Li em algum lugar que o conteúdo de Bacurau é claro como a água. Sim, a água que falta no Nordeste brasileiro de ontem e de hoje e que, fatalmente, faltará no de amanhã. As vozes de Gal, Sérgio Ricardo e Vandré falam sobre o cinema do Brasil dos anos 1960 (Brasil Ano 2000, Deus e o Diabo, Augusto Matraga) e conectam passado, presente e futuro.
Pensei em filmes do Cinema Novo que permanecem assustadoramente atuais. Mas sei que eles são herméticos. O filme de Kleber se passa num futuro próximo e conversa com a gente sobre o presente. Essa conversa é direta, só não entende quem não quer entender. Esse lugarejo chamado Bacurau sintetiza no micro o que vemos no macro.
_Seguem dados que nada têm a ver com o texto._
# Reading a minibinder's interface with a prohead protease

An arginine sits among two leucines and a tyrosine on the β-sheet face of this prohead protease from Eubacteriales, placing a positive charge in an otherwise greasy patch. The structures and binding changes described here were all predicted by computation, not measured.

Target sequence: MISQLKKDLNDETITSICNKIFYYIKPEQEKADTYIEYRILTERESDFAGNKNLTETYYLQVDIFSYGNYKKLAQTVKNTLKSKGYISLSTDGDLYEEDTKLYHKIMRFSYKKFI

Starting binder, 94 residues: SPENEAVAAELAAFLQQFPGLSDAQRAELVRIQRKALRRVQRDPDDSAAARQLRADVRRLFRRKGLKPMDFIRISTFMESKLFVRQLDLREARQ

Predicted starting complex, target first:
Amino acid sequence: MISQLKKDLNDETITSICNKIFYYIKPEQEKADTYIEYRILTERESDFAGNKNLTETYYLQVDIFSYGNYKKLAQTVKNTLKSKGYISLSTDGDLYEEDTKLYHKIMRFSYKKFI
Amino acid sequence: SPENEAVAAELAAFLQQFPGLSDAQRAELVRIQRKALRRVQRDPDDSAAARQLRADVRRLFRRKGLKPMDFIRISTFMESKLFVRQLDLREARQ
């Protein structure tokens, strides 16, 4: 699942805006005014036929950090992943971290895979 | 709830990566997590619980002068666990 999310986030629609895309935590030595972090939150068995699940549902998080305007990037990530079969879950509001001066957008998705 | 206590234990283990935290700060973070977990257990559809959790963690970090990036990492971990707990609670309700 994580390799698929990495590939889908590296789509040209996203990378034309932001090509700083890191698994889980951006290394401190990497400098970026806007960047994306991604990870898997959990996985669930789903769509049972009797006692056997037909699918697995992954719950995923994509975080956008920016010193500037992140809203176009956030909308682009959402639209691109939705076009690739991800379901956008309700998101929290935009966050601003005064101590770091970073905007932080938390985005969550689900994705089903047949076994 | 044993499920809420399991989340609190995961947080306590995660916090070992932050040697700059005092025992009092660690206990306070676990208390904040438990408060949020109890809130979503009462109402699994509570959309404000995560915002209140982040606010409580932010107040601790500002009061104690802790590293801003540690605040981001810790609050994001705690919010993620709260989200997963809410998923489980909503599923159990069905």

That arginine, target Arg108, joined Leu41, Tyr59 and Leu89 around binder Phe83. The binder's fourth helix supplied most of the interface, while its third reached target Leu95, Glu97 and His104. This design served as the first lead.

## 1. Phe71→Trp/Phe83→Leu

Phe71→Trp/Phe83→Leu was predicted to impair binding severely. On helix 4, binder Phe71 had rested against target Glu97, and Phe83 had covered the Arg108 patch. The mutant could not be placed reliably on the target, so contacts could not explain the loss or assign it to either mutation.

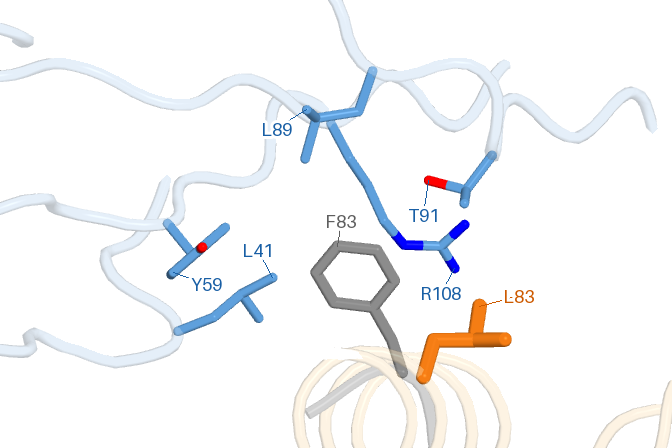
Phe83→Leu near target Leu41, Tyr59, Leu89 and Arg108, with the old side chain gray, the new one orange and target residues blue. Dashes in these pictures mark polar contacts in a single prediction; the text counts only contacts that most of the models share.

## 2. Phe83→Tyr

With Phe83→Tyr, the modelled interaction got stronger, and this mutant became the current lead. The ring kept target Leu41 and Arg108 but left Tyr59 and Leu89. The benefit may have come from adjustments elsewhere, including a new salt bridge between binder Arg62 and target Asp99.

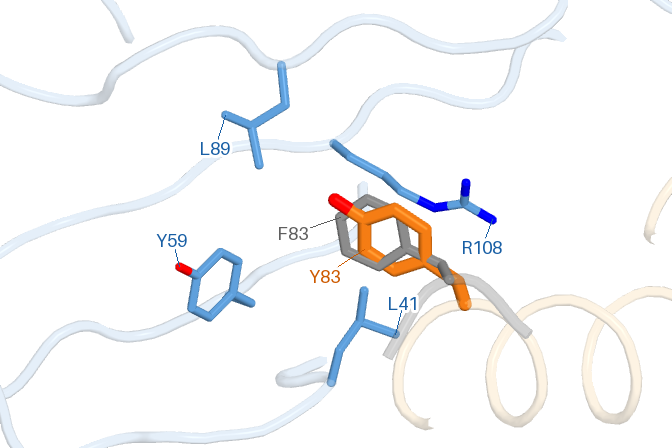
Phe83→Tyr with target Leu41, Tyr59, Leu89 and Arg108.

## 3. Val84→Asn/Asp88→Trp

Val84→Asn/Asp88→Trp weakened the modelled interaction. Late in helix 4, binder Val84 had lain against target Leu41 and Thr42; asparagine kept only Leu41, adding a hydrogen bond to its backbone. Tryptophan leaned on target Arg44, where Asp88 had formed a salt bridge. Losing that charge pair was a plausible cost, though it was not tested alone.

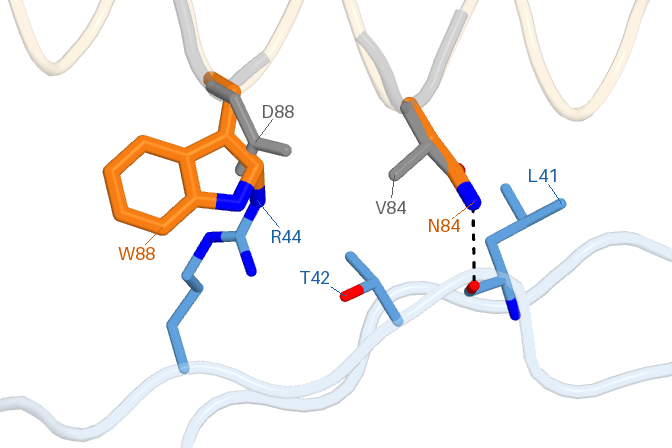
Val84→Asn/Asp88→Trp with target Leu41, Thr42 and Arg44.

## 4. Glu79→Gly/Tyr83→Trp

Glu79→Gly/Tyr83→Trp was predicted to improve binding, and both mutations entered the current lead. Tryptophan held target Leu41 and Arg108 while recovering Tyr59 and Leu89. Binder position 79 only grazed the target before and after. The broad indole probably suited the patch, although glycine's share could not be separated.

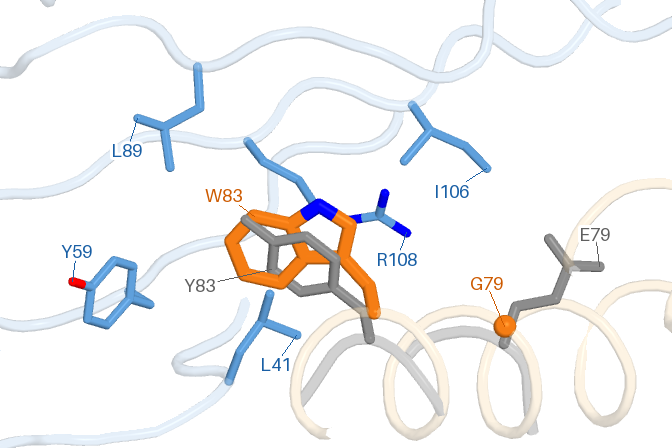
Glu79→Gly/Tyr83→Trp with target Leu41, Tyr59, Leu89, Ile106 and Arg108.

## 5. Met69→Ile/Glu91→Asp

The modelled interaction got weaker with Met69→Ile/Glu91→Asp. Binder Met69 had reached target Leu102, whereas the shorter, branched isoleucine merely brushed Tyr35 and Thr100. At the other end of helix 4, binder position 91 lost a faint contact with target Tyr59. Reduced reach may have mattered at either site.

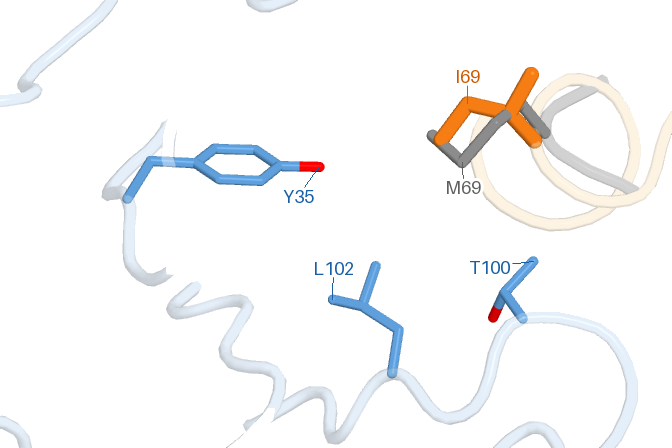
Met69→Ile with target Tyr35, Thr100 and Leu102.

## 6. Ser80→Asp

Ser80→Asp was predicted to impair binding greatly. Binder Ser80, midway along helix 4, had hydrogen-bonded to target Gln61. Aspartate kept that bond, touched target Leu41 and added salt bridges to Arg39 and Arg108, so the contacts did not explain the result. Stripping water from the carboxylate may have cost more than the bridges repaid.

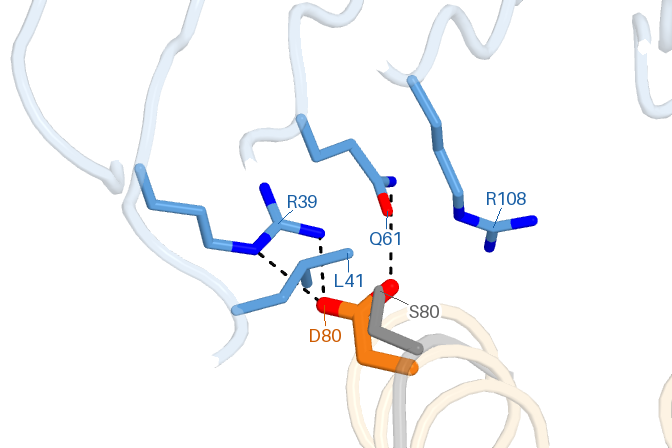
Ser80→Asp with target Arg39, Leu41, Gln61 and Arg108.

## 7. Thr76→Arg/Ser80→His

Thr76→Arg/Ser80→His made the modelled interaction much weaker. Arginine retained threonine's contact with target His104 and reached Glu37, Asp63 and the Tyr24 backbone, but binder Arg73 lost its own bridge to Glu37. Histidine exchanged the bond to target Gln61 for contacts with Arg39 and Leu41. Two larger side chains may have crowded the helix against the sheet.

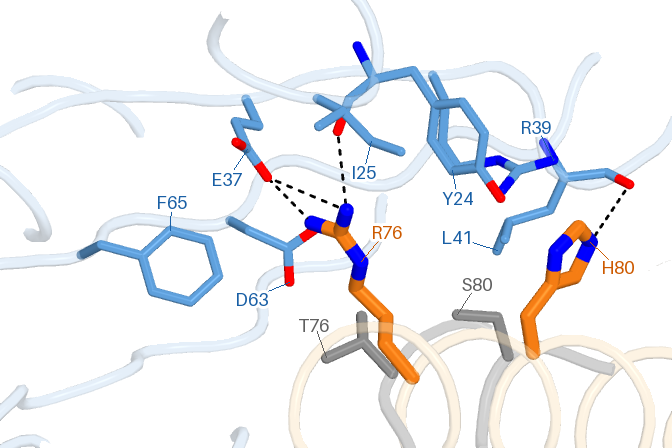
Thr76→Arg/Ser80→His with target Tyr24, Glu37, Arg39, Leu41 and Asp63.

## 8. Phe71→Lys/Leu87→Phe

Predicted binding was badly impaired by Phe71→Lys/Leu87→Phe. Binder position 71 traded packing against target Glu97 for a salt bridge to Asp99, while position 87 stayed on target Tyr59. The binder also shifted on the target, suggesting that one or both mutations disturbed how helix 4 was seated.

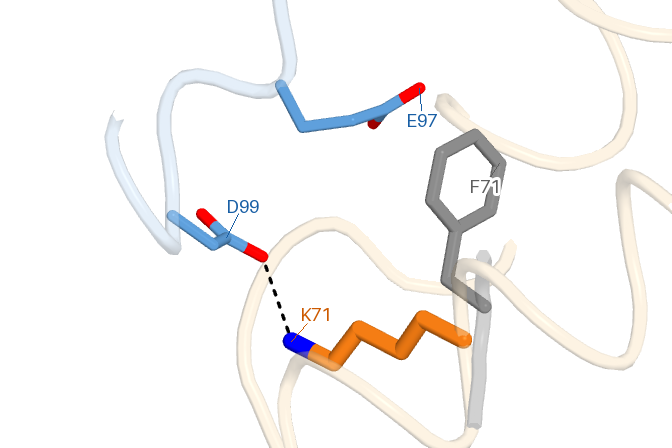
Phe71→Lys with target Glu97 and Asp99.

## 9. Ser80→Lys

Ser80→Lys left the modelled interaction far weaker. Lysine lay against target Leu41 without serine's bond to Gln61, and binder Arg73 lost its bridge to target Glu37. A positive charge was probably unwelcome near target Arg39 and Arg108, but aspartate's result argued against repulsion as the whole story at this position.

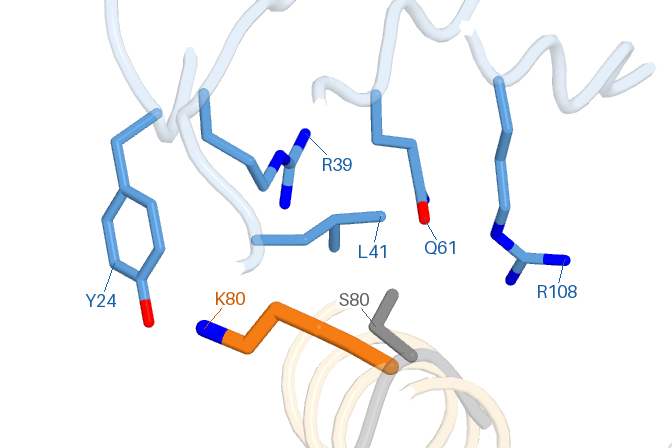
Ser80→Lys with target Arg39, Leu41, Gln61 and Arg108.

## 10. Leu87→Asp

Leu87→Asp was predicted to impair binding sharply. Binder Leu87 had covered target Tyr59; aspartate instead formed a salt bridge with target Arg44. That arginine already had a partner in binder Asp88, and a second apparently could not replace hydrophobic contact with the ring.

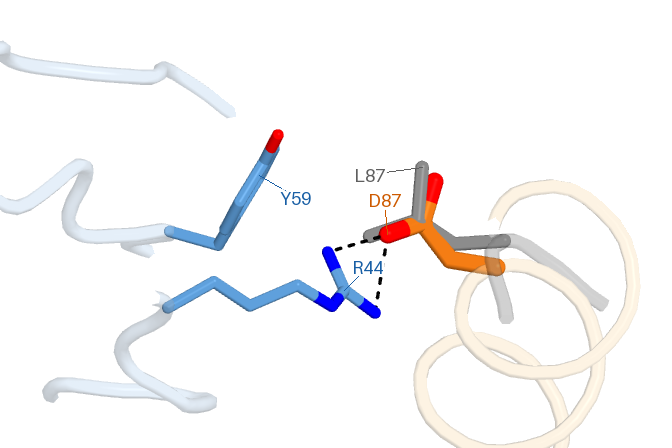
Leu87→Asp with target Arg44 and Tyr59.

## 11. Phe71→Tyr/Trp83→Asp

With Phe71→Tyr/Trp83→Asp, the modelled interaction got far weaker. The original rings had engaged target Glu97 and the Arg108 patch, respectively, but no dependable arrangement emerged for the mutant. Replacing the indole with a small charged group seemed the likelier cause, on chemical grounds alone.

Aterroriza o instante (instante mesmo) em que vemos, na tela da TV, a notícia sobre as execuções no centro de São Paulo.
Bacurau está sendo chamado de cinema de resistência. Sua estreia - e isto é de suma importância - ocorre no momento em que o governo brasileiro tenta dizimar a produção nacional de audiovisual. O filme de Kleber Mendonça Filho e Juliano Dornelles é um eloquente contraponto a esta ameaça.
É resistência como produto, é resistência como chamado à luta.
Bacurau é um significativo acontecimento político.
Mas é também um acontecimento estético.
É o que permitirá que atravesse o tempo como grande cinema.